The Old Timer can remember when Lowell's "good ol' sulphur water" was pouring from a combination drinking fountain and ornamental cast iron horse tank in front of the bank building. The side walk is still a little wider on that corner, and some of the old plumbing is still visible. It was the scene of many wet initiations for Lowell High School freshmen.
In 1932, after the bank was moved, the front of the building was occupied by The Toggery, a men's store owned by Fred W. Minninger, grandson of Irish pioneer William Buckley, who later moved the business to the south side of Commercial, where The Toggery is now owned by Robert Kalemba.
In the office area were Belshaw and Brannon, Law and Real Estate; Victor K. Roberts, father of Victor J. Roberts, another lawyer; Edward E. "Red" Belshaw, son of James W. Belshaw, also a lawyer; and Dr. Neil Davis, physician.
Fred Van Nada housed his insurance office there, and his son Charles had his law office there in 1950, and in the 1960's the building was purchased by the Van Nada's.
The building is now occupied by the law office of Attorney Charles Van Nada, and the showrooms of The Neat Repeats clothing store, operated by his wife, Alice Van Nada. [Note from year 2001: This building is now a restaurant and antique shop.]

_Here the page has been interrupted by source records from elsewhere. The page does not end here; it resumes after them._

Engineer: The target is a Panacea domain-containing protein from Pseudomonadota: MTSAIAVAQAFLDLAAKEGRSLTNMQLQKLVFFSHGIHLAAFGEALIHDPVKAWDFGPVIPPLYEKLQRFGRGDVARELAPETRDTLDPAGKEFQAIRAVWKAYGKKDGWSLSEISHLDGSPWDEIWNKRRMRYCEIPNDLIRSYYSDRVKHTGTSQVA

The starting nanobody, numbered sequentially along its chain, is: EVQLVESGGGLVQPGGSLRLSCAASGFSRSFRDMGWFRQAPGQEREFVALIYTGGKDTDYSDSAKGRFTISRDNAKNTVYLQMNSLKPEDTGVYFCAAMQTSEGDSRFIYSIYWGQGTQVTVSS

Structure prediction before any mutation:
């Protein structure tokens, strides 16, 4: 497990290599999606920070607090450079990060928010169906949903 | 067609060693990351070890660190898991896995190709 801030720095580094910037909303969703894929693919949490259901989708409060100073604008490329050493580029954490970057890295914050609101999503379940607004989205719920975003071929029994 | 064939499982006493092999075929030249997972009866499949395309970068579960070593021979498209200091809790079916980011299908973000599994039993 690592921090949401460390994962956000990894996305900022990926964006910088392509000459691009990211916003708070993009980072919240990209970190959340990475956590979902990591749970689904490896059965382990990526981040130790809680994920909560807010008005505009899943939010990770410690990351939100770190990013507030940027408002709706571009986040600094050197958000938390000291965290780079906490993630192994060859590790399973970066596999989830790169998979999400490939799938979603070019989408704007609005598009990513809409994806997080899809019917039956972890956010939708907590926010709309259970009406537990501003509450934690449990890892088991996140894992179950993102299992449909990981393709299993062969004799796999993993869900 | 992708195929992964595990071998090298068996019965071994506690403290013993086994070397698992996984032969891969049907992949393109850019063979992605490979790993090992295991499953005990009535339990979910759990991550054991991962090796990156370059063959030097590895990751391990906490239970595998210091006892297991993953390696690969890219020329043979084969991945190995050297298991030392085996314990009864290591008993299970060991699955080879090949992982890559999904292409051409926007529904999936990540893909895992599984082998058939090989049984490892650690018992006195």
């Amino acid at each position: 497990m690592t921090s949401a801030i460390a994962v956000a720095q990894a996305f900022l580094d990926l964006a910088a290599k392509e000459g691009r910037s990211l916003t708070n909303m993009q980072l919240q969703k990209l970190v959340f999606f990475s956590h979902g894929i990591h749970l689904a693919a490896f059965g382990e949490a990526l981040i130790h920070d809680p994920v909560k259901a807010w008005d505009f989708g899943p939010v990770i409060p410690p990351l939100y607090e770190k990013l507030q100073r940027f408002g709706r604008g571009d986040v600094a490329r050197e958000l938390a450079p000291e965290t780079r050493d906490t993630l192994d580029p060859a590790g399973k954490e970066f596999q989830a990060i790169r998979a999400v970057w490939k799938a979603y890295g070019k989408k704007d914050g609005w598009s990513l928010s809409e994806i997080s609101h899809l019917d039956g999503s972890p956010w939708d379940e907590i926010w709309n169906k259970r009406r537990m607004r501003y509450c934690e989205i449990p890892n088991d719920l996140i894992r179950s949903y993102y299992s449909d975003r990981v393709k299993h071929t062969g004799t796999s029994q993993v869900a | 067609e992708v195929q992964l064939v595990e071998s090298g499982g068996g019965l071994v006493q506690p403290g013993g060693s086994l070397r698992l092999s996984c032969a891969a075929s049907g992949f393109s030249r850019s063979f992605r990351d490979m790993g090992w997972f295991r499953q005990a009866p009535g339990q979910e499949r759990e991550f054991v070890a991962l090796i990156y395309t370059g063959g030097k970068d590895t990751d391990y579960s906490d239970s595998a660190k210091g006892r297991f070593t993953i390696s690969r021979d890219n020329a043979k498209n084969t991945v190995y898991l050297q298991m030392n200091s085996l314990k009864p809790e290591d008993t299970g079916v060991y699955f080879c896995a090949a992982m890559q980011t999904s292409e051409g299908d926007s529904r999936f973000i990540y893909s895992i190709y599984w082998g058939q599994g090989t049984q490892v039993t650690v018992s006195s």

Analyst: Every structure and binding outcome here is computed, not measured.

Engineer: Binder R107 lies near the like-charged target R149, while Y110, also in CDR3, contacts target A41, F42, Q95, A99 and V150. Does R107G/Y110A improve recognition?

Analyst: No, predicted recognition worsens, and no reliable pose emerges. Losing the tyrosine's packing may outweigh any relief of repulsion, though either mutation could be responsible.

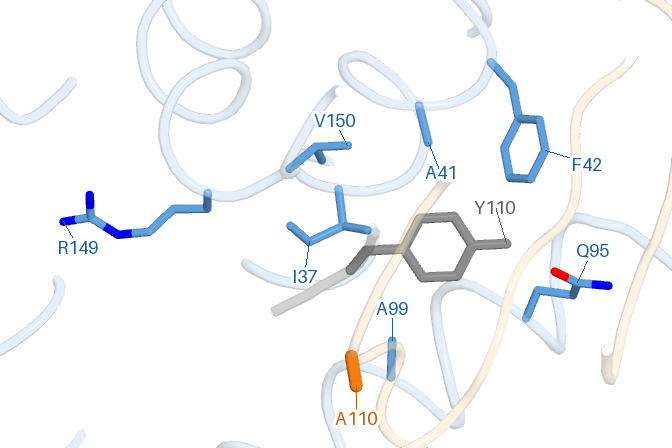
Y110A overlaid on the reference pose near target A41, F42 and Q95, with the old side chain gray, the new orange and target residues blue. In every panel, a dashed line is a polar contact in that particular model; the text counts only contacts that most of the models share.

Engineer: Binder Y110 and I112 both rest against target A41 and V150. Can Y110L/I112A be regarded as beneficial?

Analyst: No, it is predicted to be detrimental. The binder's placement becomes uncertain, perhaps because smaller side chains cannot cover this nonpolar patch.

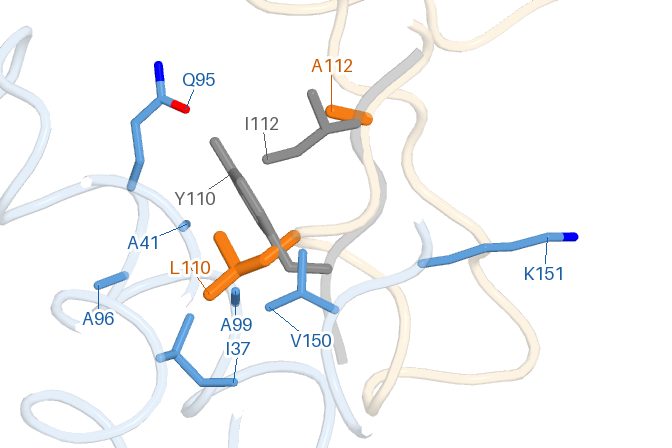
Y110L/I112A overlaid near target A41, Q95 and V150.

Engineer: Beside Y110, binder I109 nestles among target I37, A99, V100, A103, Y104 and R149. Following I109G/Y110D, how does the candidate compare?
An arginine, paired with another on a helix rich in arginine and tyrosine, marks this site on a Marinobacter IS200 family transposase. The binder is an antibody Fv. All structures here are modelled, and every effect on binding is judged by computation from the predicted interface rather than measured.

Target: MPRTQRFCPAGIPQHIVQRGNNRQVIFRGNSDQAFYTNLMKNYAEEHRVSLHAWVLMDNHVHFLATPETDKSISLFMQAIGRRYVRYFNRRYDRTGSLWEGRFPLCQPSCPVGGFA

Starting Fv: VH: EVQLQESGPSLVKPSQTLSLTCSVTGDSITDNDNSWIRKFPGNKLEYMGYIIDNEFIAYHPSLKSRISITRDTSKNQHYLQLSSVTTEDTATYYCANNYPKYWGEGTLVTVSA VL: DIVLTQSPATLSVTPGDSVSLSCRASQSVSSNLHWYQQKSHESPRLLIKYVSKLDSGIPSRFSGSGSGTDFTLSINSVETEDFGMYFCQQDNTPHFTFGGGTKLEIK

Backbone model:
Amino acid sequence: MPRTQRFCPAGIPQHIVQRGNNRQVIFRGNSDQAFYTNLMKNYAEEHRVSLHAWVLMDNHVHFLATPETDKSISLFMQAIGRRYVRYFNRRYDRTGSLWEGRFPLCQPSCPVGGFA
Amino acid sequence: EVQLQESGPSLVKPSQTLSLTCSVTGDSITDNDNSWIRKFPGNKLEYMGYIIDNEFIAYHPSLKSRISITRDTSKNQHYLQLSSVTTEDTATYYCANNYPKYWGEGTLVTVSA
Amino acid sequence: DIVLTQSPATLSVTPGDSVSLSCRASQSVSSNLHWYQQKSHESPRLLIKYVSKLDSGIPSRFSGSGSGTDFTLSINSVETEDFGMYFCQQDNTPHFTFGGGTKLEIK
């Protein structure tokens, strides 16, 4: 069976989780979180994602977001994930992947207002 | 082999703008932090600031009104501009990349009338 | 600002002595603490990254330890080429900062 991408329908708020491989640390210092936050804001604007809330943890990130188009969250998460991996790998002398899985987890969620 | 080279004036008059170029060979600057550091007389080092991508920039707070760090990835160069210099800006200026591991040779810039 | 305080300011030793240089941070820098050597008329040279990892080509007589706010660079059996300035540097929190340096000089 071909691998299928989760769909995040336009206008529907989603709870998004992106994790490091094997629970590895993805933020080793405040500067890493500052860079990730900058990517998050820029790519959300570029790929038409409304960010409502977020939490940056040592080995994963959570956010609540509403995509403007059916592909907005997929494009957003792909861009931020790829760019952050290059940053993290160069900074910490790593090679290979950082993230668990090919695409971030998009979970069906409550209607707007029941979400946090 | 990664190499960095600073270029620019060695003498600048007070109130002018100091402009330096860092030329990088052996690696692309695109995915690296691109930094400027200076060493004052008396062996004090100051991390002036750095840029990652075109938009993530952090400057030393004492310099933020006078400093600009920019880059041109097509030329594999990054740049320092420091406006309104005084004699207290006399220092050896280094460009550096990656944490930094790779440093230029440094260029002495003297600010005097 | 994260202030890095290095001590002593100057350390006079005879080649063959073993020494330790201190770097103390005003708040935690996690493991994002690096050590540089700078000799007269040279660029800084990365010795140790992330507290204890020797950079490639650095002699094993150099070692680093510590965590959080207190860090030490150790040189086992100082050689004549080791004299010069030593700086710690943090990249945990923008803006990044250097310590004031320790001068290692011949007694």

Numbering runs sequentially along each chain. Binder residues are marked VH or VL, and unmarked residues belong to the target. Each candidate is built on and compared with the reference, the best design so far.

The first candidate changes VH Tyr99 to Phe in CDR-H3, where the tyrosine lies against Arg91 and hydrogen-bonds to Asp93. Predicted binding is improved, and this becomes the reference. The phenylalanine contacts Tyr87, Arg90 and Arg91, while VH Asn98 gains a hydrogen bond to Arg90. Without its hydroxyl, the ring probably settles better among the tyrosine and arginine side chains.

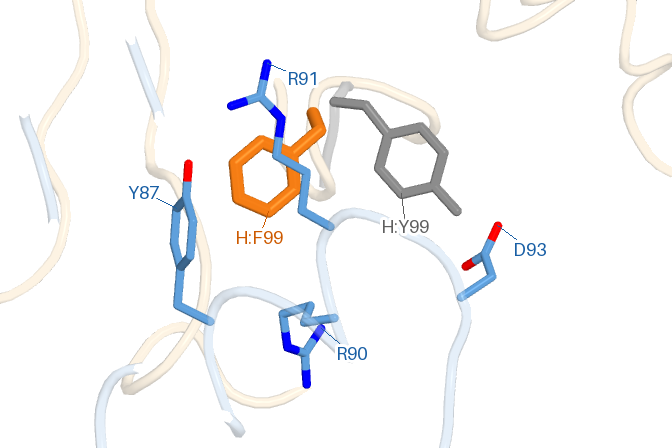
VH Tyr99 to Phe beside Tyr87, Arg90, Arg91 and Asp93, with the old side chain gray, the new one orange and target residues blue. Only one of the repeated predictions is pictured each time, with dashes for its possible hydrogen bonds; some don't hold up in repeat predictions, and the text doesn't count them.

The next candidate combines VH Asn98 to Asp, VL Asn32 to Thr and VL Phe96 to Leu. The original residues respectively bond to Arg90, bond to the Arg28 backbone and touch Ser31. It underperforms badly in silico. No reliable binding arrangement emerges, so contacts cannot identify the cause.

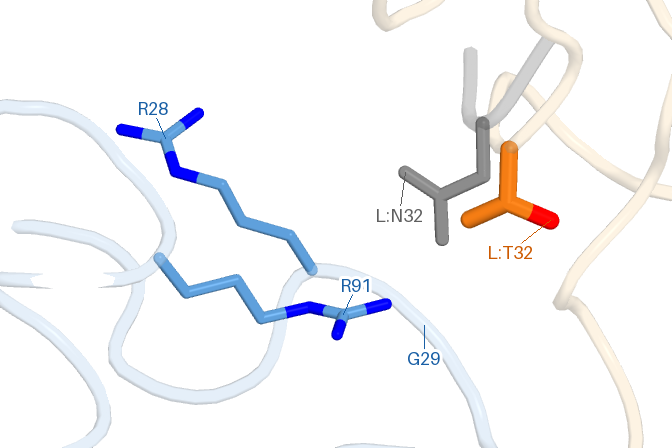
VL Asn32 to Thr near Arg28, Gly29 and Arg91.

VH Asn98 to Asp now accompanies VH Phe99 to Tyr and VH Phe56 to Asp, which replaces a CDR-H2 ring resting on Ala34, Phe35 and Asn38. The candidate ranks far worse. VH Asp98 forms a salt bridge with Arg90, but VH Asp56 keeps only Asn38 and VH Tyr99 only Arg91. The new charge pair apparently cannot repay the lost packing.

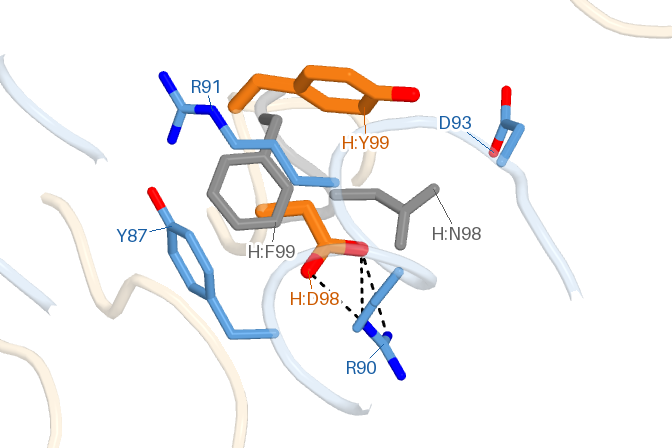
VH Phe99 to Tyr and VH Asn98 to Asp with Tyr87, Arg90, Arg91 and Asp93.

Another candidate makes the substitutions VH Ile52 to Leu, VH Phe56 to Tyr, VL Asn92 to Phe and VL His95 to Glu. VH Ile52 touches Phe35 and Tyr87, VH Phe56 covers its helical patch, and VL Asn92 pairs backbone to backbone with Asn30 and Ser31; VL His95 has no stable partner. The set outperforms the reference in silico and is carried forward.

For some years the upstairs rooms had been rented as living quarters. The old bank vaults, one on the first floor and one in the lower level, are still in fine condition. The 87-year-old brick building has been well cared for, with its heavy oak doors, high ceilings, three chimneys that indicate where fireplaces were long ago, brass window frames, and the heavy steel step at the front entrance. Limestone lintels and sills frame the window, and a legend carved in stone still hangs proudly high above Commercial Ave.: "Bank 1900."